Взяв фонарик, я проскользнул в коридор. Ночной персонал был
малочисленным, поэтому я без труда добрался до нужной комнаты, не
привлекая к себе внимания.
В комнате было темно, и все-таки я не осмелился воспользоваться
ничем, кроме фонарика. Когда я приоткрыл крышку, жуткий запах разложения,
ударивший в нос, был каким-то нечеловеческим. Он скорее напоминал грибы. У
меня тут же появились головная боль и позывы к рвоте. Когда я стал дышать
ртом, запах ослаб, но только частично. Пришлось закрывать рот носовым
платком.
Непочтение, с которым я направил луч фонарика внутрь гроба, наполняет
меня чувством отвращения к самому себе даже сегодня. Мне было стыдно, что
я нарушаю последнюю мамину волю. Тем не менее даже это не остановило меня.

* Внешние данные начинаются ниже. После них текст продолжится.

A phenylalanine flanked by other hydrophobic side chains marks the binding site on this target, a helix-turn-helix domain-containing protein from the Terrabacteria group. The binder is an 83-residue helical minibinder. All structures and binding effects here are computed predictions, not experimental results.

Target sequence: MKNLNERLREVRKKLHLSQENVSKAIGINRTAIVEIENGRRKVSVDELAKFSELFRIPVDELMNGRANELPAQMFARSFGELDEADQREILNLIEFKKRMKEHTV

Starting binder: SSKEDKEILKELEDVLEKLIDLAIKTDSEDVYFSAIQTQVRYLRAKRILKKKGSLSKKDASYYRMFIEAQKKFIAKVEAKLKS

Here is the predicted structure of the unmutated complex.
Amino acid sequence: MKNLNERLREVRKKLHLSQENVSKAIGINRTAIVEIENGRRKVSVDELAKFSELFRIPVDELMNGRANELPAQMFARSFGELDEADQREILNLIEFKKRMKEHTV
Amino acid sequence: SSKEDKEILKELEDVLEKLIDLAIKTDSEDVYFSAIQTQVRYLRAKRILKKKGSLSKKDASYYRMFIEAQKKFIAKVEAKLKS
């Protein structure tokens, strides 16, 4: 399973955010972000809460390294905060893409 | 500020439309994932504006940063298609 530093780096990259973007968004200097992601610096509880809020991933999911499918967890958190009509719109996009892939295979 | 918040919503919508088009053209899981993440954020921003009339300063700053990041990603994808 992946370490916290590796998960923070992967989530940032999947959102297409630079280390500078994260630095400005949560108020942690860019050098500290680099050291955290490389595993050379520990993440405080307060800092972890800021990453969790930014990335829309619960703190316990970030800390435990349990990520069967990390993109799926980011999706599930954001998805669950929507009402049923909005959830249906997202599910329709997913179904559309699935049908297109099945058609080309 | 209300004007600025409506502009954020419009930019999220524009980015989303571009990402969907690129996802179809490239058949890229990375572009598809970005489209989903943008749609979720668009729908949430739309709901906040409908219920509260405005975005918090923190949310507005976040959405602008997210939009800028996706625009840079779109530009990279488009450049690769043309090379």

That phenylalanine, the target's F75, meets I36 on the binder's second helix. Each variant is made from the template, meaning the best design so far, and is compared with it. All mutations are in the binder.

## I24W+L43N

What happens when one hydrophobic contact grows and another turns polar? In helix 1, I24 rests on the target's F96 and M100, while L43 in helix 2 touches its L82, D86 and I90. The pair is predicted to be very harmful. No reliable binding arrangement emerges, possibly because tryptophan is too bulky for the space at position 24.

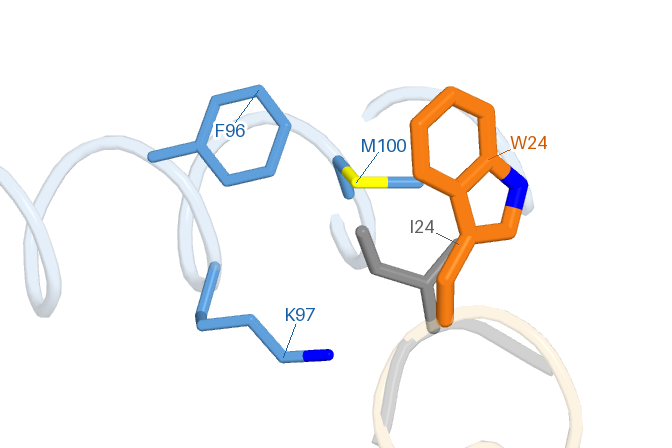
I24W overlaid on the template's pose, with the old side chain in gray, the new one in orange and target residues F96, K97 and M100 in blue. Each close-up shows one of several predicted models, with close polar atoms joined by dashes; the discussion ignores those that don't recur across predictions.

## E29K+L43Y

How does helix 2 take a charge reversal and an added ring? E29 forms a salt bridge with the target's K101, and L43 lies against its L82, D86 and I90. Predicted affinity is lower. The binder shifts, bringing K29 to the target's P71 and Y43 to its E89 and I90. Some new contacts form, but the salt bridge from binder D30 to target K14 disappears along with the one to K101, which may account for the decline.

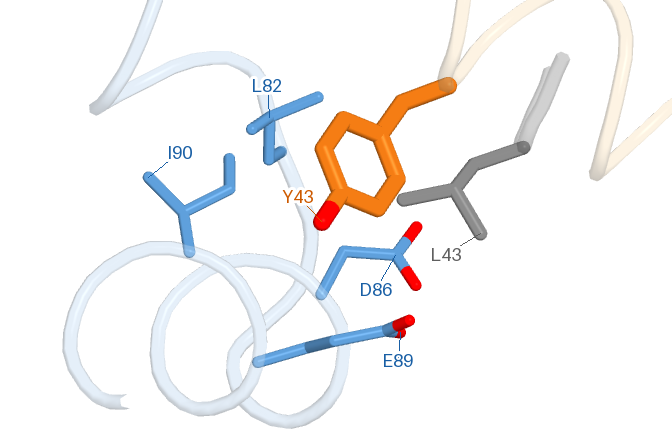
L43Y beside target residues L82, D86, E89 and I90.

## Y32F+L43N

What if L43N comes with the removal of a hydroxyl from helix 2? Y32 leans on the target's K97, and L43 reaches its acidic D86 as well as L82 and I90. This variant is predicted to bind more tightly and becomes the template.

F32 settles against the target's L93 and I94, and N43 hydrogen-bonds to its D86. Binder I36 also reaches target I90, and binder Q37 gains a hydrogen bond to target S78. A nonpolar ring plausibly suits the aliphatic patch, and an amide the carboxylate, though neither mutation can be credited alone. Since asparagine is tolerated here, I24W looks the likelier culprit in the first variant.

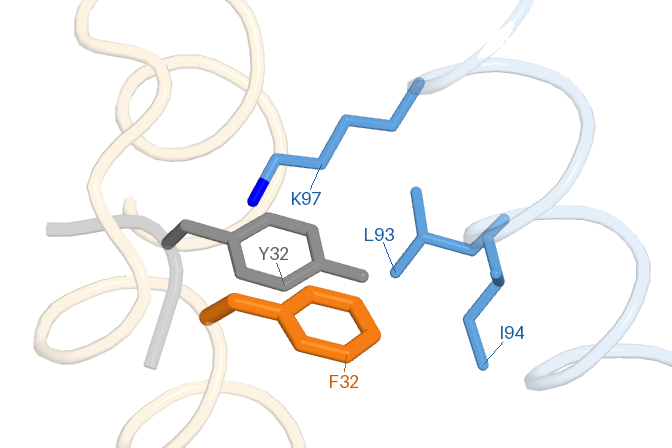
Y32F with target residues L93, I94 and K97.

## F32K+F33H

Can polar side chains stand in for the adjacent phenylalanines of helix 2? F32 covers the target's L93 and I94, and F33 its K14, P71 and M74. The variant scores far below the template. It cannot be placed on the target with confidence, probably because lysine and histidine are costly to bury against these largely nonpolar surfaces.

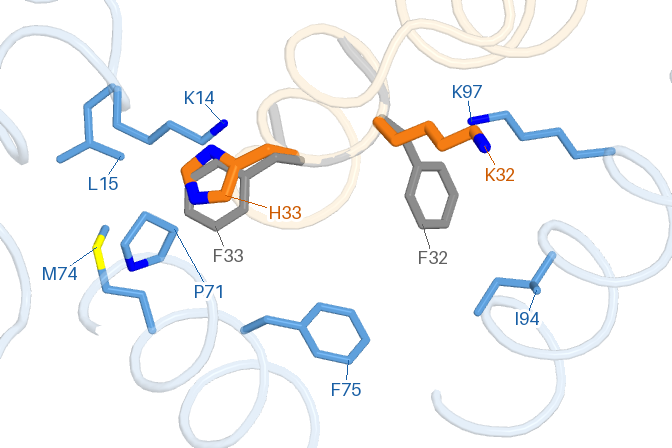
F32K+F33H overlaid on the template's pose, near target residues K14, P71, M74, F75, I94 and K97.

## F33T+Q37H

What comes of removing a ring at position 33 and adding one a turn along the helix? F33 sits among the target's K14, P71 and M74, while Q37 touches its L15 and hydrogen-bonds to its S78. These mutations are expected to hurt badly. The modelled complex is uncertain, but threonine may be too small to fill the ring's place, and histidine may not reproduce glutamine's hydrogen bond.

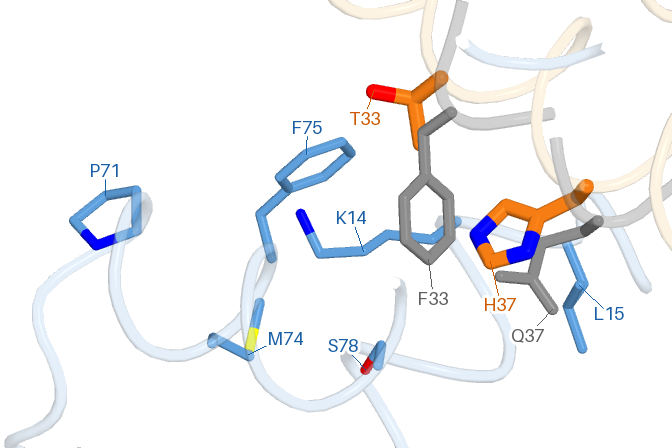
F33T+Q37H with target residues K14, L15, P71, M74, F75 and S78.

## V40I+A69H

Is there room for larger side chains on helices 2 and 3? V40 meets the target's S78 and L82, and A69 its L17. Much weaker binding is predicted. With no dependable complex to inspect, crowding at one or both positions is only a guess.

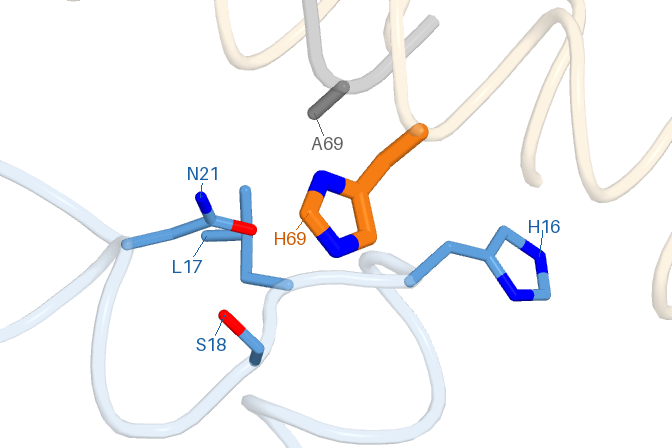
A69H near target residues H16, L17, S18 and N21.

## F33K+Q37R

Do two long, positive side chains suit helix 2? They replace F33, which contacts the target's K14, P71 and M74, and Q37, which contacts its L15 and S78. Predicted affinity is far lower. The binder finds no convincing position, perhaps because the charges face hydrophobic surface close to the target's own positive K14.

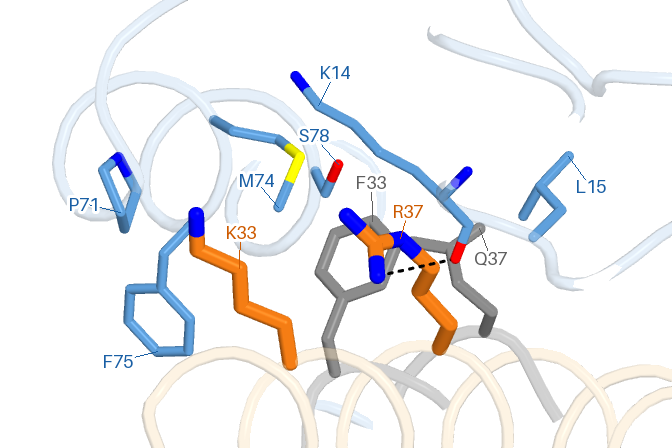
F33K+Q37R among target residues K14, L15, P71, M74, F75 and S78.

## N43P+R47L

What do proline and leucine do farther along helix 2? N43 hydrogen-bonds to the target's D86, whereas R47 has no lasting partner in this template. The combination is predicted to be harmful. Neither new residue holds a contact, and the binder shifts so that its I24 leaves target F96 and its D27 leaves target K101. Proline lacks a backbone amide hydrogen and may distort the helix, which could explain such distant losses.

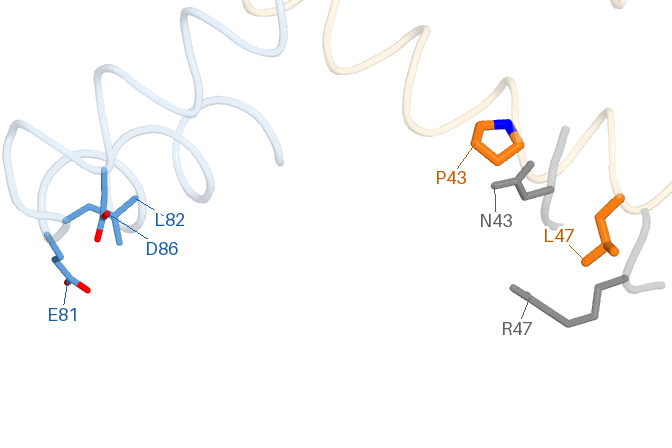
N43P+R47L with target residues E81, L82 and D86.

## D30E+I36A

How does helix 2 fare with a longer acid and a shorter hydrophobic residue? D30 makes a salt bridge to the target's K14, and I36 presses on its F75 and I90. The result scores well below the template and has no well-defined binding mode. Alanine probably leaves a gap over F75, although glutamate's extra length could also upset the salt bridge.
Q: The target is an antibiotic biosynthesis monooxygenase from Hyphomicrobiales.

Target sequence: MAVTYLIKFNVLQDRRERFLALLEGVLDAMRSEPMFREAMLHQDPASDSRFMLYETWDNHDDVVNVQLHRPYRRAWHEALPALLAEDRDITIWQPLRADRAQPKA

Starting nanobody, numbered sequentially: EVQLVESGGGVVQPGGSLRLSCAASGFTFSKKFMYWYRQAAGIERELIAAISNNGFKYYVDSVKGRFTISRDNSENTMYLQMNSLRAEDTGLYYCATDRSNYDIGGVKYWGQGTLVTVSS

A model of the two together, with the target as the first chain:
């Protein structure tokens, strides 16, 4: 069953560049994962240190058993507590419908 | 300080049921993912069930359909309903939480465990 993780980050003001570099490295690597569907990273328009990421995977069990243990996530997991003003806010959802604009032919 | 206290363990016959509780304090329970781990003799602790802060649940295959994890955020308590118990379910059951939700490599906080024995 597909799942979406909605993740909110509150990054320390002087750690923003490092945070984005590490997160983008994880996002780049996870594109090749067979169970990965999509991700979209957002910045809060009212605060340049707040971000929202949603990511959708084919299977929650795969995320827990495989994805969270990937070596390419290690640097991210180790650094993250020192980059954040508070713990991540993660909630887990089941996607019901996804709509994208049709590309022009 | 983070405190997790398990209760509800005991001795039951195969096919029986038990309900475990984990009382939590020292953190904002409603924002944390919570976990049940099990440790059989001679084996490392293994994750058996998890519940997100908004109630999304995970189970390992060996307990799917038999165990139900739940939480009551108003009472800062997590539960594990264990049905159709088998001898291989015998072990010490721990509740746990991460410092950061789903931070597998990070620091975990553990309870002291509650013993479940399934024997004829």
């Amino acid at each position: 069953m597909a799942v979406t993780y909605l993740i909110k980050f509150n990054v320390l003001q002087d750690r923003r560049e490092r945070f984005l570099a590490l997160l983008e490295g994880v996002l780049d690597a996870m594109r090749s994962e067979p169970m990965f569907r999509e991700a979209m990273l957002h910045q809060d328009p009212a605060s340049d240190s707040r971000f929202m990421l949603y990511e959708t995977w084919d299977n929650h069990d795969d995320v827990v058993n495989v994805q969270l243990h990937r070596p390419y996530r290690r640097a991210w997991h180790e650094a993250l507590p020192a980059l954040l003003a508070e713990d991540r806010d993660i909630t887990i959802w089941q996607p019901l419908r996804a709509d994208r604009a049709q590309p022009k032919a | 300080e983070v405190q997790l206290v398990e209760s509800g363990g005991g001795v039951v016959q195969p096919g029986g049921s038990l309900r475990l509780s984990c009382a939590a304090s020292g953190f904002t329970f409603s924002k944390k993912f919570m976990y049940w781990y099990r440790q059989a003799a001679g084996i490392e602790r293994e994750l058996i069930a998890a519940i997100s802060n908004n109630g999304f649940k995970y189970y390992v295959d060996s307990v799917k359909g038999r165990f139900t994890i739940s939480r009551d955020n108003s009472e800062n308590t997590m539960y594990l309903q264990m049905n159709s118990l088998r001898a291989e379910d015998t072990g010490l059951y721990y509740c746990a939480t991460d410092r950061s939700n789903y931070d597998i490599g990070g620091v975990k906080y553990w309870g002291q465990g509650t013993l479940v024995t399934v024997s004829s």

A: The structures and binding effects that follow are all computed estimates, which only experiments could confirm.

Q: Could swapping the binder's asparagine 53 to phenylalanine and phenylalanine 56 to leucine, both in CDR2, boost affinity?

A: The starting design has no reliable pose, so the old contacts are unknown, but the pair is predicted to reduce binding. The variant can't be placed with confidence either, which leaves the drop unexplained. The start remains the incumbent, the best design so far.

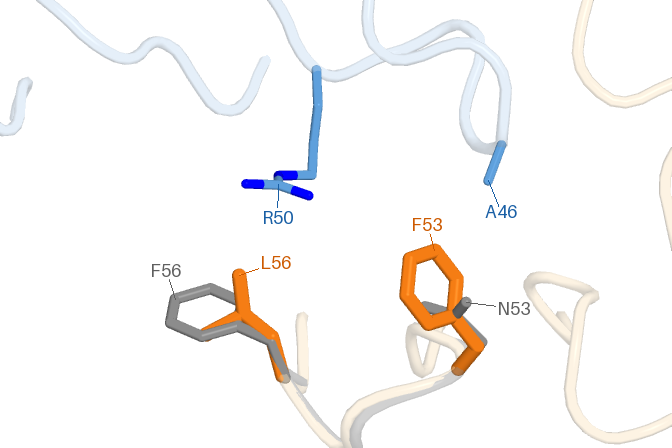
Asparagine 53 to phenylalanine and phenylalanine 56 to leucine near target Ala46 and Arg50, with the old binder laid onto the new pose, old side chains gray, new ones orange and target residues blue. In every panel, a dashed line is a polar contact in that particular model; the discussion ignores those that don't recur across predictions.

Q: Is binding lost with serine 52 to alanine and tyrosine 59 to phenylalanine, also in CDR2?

То, что я увидел внутри гроба, - это была большая бесформенная масса,
завернутая в нечто напоминающее белый саван. Я начал удивляться, не ошибся
ли я. Она, казалось, значительно сплющилась по сравнению с тем, что я
видел на постели под покрывалом. Я потянул за саван, но он прилип к
чему-то вязкому, как к липкой ленте. Я потянул сильнее, пока, наконец, мне
не удалось отодрать его. Причем вся эта масса приподнялась слегка, а потом
вновь опустилась, издав мягкий, тупой звук, будто упал кусок желатина.
Увидев все это, наконец, я понял, почему няня тронулась умом. Мне и
самому пришлось отвернуться на некоторое время и направить взгляд на
стену. Потом я снова посмотрел внутрь. Масса была абсолютно бесформенной.
Я удивлялся, куда же они положили маму. Я не мог найти никаких
признаков головы, рук, ног или тела.